Addressing religious groups
Addressing faith communities and religious groups are also fundamental to the vaccination programme gaining momentum, said Myers.
“A lot of the vaccine hesitancy comes from religious groupings. There needs to be some policy approach to try to motivate religious leaders … who really have the best interests of their congregants at heart, to engage with the other religious leaders, of whom there are many, who have an anti-vax orientation.
“That could in fact trickle down to the congregations as well. There has to be engagement there because there’s a massive problem in that area,” he said.

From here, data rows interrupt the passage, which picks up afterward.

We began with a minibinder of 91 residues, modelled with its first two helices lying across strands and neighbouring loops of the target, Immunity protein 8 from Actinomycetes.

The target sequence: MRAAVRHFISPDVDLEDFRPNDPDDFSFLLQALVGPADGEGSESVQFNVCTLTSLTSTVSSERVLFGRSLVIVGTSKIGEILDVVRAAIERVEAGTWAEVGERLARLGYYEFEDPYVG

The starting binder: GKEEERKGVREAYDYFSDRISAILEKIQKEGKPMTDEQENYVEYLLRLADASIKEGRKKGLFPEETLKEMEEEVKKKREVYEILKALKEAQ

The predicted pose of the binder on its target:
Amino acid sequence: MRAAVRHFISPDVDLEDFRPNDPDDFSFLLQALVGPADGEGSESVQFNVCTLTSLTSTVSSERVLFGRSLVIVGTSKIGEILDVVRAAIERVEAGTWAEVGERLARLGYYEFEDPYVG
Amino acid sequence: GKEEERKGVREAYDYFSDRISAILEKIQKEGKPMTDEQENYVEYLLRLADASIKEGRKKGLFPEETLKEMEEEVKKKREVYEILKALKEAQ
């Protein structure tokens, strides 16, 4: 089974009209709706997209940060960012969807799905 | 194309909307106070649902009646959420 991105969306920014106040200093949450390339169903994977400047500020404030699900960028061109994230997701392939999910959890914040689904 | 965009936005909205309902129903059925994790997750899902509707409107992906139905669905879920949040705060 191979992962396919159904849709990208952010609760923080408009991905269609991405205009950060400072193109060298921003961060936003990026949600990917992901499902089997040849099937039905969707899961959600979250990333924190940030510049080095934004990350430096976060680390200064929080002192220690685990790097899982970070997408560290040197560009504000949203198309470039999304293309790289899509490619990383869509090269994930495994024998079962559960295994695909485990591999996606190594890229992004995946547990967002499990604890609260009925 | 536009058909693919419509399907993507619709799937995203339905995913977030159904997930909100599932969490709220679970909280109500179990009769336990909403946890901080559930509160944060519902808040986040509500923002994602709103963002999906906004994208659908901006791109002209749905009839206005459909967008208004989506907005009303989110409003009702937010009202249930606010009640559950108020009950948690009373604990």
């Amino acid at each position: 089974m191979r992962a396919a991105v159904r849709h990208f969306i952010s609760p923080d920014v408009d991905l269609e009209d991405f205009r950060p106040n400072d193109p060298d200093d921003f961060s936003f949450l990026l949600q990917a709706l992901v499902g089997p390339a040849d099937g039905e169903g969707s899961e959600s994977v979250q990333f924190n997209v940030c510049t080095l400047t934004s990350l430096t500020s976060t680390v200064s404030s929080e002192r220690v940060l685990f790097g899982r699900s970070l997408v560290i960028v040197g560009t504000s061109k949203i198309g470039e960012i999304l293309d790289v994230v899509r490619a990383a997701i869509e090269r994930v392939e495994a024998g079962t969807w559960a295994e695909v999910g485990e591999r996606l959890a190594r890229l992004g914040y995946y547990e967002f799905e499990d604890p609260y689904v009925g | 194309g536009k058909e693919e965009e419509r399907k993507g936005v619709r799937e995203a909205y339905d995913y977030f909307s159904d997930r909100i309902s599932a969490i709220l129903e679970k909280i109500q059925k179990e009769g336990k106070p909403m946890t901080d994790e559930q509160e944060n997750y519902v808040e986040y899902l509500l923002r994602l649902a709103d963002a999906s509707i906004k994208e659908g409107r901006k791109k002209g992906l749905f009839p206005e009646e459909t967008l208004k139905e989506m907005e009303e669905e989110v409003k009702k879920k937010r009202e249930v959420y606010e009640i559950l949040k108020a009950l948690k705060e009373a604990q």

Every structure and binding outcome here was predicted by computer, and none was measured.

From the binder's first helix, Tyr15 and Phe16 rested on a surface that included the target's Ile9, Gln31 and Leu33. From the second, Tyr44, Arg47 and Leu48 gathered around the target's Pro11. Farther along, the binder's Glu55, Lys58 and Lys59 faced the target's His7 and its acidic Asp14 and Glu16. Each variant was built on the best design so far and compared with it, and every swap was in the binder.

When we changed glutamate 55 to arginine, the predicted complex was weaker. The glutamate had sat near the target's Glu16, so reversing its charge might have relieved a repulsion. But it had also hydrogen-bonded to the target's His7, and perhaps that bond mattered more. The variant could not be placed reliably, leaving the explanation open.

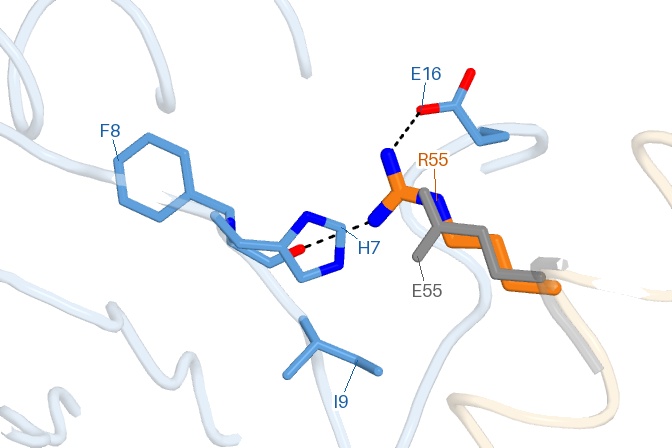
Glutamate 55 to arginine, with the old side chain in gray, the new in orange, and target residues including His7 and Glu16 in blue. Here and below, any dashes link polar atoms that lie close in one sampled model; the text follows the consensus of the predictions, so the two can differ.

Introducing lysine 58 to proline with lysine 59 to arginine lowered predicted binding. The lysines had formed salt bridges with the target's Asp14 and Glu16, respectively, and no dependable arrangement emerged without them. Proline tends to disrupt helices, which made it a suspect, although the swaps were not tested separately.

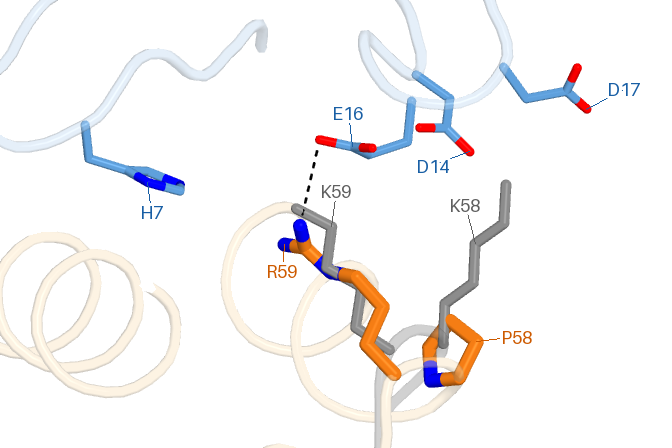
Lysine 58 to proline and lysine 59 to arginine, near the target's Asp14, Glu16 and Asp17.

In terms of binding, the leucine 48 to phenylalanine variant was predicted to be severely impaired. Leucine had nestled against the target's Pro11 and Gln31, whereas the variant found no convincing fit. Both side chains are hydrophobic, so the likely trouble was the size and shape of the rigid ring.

Efforts must come from all sectors
Apart from accessibility, Harrison said that there is a need to make vaccination “mean more to people and to increase the perceived value” of getting the shot.
While South Africa should celebrate its gains, it’s going to have to adopt a different set of strategies for the next six months to try and ensure that its vaccination programme is sustained, he said.
“We can’t let this vaccination programme fizzle, and that requires that we continue to ramp up, normalise and socialise vaccinations, and part of that is public communication and visibility in communities,” said Harrison. He added that efforts will have to come from the government, non-government organisations, and the private sector.
What will the end of the pandemic look like?
Covid-19 is here to stay, in that it will become an endemic disease where it will continue to circulate in communities, but the impact it has on the number of severe illnesses and deaths, illness will be less severe, as more of the population will have acquired immunity to the virus (either through natural infection or vaccination).
“One year from now, I think ... Covid will be endemic in South Africa, which means it will still be there – it'll be mostly like a bad cold or a bad flu,” said Myers.
Myers added that the focus of vaccination should be on death cases, not infections, going down, he said.
“The only thing we know about infections is that they’re not going to stop. Vaccinations are going to do very little for infections. You’ve got to focus on the deaths,” he said.
'Let's do everything we can'
Harrison believed that South Africa was in a much better place now than with the past surges.
Still, he urged the importance of responsible behaviour until then: “But let’s do everything we can to ensure that we’re in a better place ... so that in a year’s time, we will be able to look back and say, ‘Yes, Covid is still with us but it is not something that is such a threat to all of our lives – it is something we can live with and we’re able to get back to living,’” he said.